Book: Into Thin Air

Finished reading Into Thin Air: A Personal Account of the Mt. Everest Disaster, by Jon Krakauer. A very interesting, but hauntingly true story. Krakauer is journalist (and mountaineer) who accompanies a group on a climb to the summit of Mount Everest—a very challenging and dangerous assent into very cold and very thin air. Originally Krakauer was on the trip to write about the commercialization of Mount Everest, but Krakauer ended up being part of a major disaster. Five of sixteen of his fellow climbers—3 of them guides—perished on the upper mountain during their May 10, 1996, assent. Wikipedia has a fairly good summary of what happened. There’s also the made for TV movie available on YouTube, made not long after the event, and there’s a fairly good documentary on Youtube worth watching if you’re interested.

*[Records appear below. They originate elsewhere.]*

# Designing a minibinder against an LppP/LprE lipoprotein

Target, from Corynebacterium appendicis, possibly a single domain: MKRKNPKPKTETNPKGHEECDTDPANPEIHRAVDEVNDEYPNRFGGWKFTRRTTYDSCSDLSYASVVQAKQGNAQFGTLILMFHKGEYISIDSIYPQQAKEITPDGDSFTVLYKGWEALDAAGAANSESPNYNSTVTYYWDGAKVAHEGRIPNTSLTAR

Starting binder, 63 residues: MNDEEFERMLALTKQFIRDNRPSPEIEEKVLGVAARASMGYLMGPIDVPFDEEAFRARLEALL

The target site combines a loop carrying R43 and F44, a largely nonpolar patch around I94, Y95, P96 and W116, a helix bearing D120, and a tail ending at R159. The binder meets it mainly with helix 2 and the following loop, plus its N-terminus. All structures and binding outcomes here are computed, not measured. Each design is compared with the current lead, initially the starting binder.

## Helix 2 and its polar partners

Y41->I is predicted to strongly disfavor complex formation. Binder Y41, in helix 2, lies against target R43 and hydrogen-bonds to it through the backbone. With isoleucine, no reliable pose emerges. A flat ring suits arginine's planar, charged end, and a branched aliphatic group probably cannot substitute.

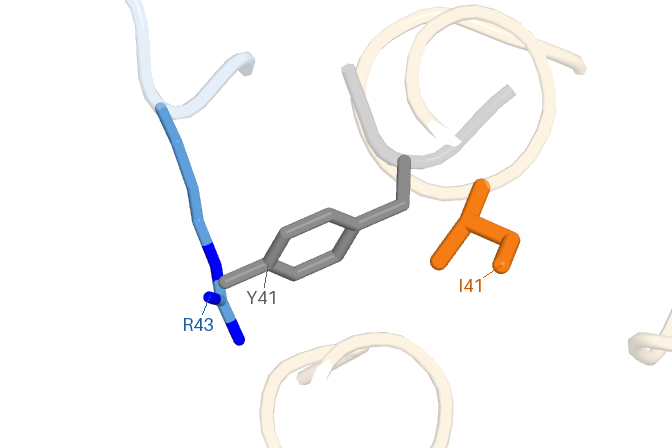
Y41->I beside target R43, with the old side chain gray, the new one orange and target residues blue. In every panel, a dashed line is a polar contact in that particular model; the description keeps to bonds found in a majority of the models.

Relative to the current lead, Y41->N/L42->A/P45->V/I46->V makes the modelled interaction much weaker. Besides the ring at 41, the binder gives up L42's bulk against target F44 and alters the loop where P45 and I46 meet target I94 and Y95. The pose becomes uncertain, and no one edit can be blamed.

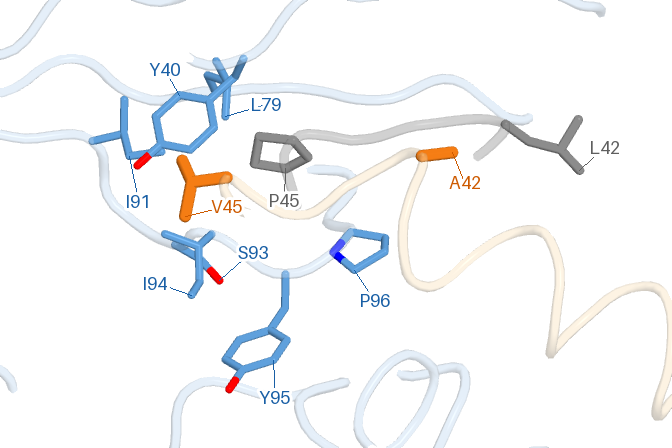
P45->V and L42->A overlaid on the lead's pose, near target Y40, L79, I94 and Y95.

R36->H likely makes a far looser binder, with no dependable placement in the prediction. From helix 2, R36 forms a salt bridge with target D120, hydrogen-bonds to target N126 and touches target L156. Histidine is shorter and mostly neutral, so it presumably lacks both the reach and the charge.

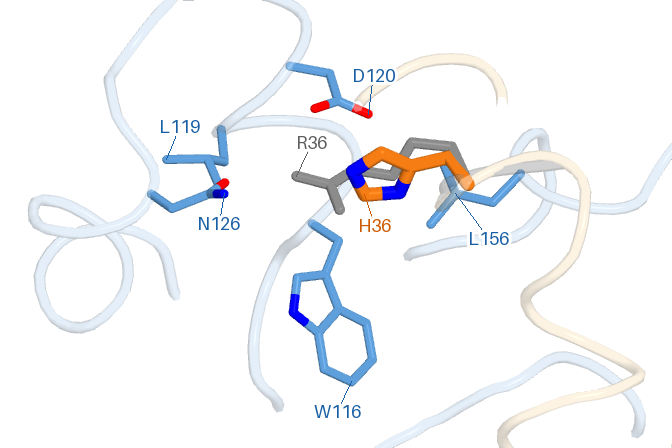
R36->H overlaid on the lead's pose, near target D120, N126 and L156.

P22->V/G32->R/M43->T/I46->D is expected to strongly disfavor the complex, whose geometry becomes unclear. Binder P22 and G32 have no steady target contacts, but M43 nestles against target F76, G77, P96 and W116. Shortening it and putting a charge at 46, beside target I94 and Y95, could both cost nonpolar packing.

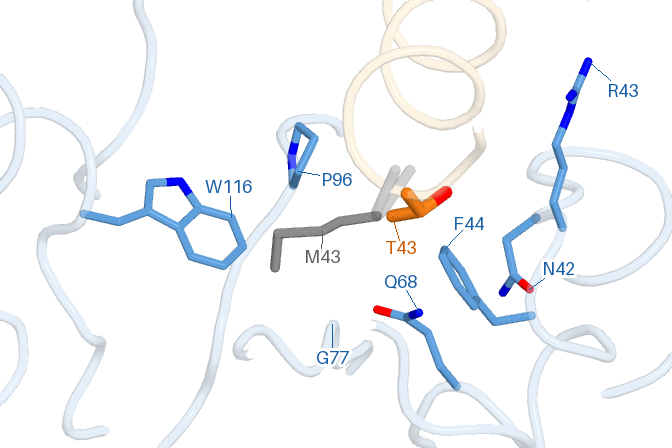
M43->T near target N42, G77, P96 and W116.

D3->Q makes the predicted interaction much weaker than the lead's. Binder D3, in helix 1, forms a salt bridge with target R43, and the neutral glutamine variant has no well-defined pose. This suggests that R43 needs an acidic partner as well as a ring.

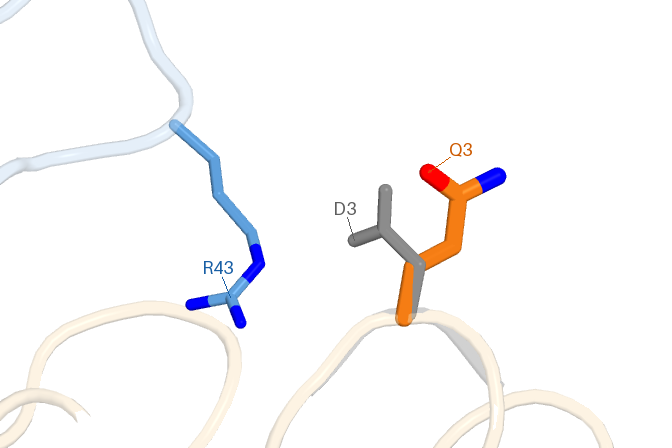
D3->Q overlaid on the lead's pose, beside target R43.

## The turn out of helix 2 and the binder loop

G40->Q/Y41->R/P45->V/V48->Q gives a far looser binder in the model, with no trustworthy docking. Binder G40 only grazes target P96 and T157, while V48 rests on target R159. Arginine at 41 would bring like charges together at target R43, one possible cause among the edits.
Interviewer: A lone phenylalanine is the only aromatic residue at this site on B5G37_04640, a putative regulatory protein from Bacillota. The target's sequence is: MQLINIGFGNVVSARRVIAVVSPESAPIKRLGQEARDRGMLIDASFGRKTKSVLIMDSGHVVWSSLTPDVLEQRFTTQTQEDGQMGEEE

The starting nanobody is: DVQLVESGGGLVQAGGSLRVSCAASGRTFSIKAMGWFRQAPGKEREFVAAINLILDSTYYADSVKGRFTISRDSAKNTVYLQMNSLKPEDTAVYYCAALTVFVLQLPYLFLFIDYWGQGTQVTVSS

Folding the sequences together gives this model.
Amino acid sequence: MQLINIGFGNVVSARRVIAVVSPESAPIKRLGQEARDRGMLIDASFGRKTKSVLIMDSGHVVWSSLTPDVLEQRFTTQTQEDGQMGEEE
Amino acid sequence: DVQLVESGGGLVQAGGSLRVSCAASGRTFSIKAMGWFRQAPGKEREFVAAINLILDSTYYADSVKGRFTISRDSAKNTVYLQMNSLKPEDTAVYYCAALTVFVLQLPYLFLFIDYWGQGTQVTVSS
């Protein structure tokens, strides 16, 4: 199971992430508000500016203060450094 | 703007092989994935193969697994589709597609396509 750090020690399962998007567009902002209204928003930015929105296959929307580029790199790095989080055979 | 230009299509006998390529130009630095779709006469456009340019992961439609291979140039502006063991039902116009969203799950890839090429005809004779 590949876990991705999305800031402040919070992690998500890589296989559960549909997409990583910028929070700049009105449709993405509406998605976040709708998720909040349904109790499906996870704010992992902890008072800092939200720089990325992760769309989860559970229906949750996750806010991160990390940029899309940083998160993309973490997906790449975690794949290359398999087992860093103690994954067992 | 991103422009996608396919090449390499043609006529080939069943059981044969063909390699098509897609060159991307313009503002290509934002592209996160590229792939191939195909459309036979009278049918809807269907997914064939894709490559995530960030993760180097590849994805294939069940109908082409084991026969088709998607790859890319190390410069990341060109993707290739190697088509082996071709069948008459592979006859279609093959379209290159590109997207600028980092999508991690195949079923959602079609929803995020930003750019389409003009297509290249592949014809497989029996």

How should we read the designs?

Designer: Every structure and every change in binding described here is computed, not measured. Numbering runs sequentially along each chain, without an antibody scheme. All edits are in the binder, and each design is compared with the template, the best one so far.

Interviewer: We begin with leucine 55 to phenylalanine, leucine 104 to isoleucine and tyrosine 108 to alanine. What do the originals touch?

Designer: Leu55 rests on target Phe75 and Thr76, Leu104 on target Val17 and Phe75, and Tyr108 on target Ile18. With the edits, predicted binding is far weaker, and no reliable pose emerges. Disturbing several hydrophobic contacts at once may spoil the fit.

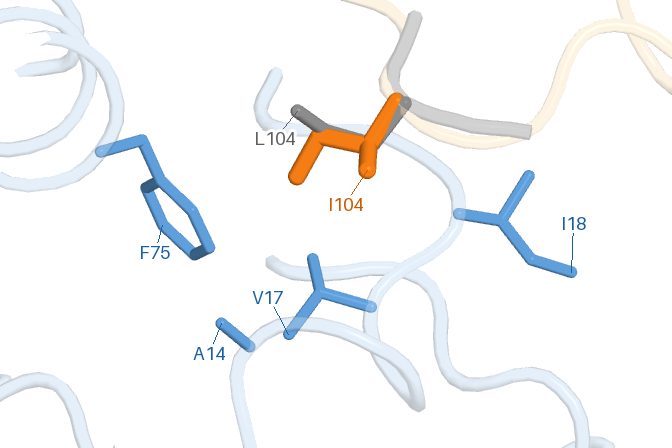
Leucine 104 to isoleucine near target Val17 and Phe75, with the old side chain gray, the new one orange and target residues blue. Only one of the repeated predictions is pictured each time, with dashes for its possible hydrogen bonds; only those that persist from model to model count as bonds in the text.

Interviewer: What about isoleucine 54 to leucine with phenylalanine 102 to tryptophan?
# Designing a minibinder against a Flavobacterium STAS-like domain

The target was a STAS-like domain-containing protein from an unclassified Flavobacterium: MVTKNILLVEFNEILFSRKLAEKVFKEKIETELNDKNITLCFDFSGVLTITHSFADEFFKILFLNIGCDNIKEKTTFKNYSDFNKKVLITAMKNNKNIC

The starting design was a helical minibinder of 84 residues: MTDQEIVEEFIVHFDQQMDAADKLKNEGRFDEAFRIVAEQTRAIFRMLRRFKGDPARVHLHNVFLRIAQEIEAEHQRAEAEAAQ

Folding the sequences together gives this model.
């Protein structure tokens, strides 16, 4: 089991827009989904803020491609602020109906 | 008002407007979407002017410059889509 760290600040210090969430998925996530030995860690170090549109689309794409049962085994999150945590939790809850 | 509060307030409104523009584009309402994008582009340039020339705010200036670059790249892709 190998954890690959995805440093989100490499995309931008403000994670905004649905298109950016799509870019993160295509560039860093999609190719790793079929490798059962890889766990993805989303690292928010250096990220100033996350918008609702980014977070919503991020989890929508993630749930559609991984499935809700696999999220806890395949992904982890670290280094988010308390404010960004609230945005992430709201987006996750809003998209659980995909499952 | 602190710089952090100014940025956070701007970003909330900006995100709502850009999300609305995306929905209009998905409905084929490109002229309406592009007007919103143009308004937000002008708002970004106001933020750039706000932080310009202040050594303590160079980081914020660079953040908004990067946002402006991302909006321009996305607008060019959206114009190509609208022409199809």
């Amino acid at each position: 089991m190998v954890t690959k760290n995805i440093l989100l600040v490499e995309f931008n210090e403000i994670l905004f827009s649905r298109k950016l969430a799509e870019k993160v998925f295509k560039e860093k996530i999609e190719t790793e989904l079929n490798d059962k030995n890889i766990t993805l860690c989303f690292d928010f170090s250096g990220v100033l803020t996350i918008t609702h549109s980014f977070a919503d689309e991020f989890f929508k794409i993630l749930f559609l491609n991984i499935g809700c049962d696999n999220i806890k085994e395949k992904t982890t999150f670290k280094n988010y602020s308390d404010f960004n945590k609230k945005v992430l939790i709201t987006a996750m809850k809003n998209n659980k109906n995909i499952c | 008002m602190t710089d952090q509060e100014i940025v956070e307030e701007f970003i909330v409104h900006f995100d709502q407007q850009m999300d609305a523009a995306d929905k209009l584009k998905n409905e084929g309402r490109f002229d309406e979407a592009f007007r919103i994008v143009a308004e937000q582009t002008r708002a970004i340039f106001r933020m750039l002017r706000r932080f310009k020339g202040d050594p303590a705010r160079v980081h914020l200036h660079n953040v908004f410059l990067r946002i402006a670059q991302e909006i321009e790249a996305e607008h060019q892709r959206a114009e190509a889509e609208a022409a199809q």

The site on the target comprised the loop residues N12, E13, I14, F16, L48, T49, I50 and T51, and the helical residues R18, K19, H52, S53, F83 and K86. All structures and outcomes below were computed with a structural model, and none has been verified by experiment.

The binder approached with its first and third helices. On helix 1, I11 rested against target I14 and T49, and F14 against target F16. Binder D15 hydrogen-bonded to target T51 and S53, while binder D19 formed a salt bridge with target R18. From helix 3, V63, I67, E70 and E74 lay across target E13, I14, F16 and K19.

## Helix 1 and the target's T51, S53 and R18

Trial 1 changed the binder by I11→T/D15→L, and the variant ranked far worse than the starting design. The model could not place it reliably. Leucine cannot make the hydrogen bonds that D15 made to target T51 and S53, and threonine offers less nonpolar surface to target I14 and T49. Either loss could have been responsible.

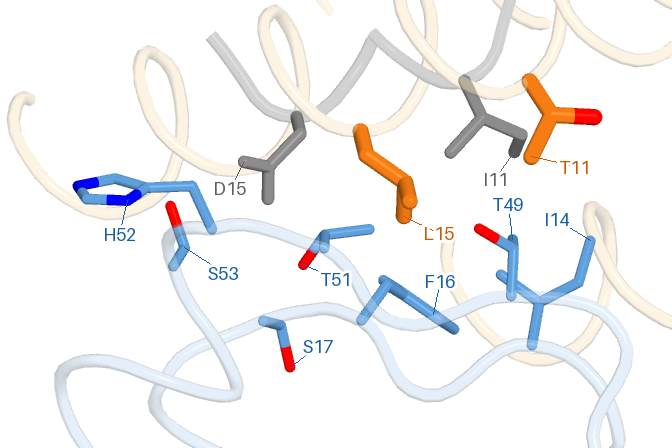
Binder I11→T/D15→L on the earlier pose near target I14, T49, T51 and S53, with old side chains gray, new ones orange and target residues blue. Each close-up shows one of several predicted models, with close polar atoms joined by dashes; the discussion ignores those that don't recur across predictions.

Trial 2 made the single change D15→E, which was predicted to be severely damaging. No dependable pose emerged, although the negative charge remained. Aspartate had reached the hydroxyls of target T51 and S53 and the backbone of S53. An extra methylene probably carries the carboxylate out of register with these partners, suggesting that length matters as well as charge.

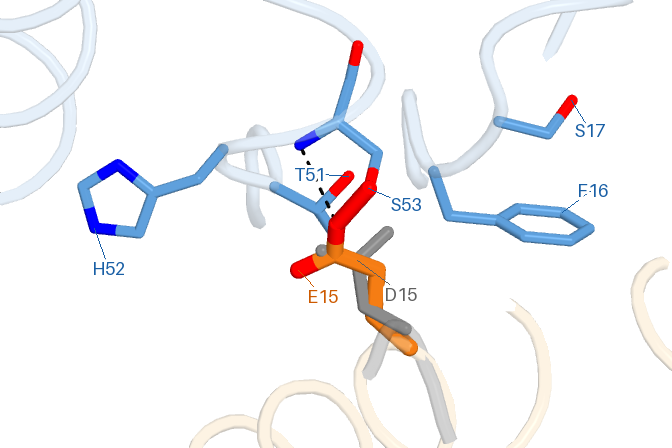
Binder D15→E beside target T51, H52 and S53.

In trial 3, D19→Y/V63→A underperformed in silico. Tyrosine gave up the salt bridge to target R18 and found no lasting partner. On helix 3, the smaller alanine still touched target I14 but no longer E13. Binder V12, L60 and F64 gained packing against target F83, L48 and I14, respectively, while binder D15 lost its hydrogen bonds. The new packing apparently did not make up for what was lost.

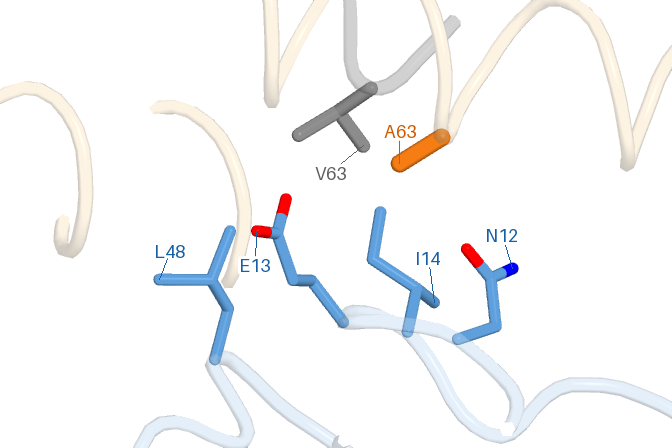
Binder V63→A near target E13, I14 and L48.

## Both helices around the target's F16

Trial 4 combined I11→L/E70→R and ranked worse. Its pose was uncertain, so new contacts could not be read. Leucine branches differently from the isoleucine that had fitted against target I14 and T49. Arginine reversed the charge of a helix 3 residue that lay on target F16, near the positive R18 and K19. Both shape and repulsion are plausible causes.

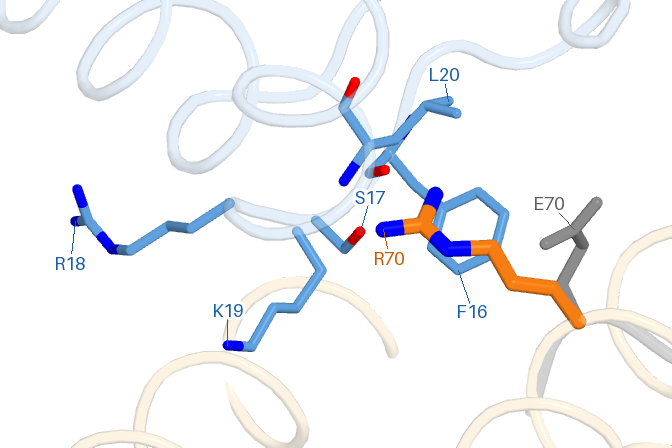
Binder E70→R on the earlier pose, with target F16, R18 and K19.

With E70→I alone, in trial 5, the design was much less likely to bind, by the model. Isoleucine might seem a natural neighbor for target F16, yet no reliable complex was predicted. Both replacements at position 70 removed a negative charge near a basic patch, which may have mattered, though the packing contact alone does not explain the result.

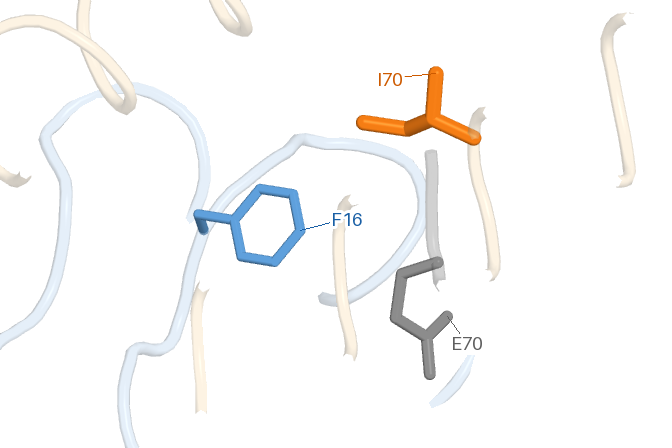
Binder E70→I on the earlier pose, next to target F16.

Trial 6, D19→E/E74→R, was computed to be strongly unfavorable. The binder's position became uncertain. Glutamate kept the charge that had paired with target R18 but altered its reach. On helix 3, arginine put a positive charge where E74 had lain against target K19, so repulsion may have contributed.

I think this quote of Krakauer’s probably best captures the theme of this human tragedy:

Unfortunately, the sort of individual who is programmed to ignore personal distress and keep pushing for the top is frequently programmed to disregard signs of grave and imminent danger as well. This forms the nub of a dilemma that every Everest climber eventually comes up against: in order to succeed you must be exceedingly driven, but if you’re too driven you’re likely to die. Above 26,000 feet, moreover, the line between appropriate zeal and reckless summit fever becomes grievously thin. Thus the slopes of Everest are littered with corpses.*

* Of the 300 people who’ve died while climbing on the slopes of Mount Everest over the decades, about 150 of those bodies still remain on the mountain to this day. As Krakauer says, being up that high is like being on the surface of the moon. If something goes wrong, you’re largely on your own. It’s too high for a helicopter rescue and bringing a seriously injured climber or dead body down the upper reaches of the mountain is a perilous task. Thus many frozen corpses remain on the upper slopes.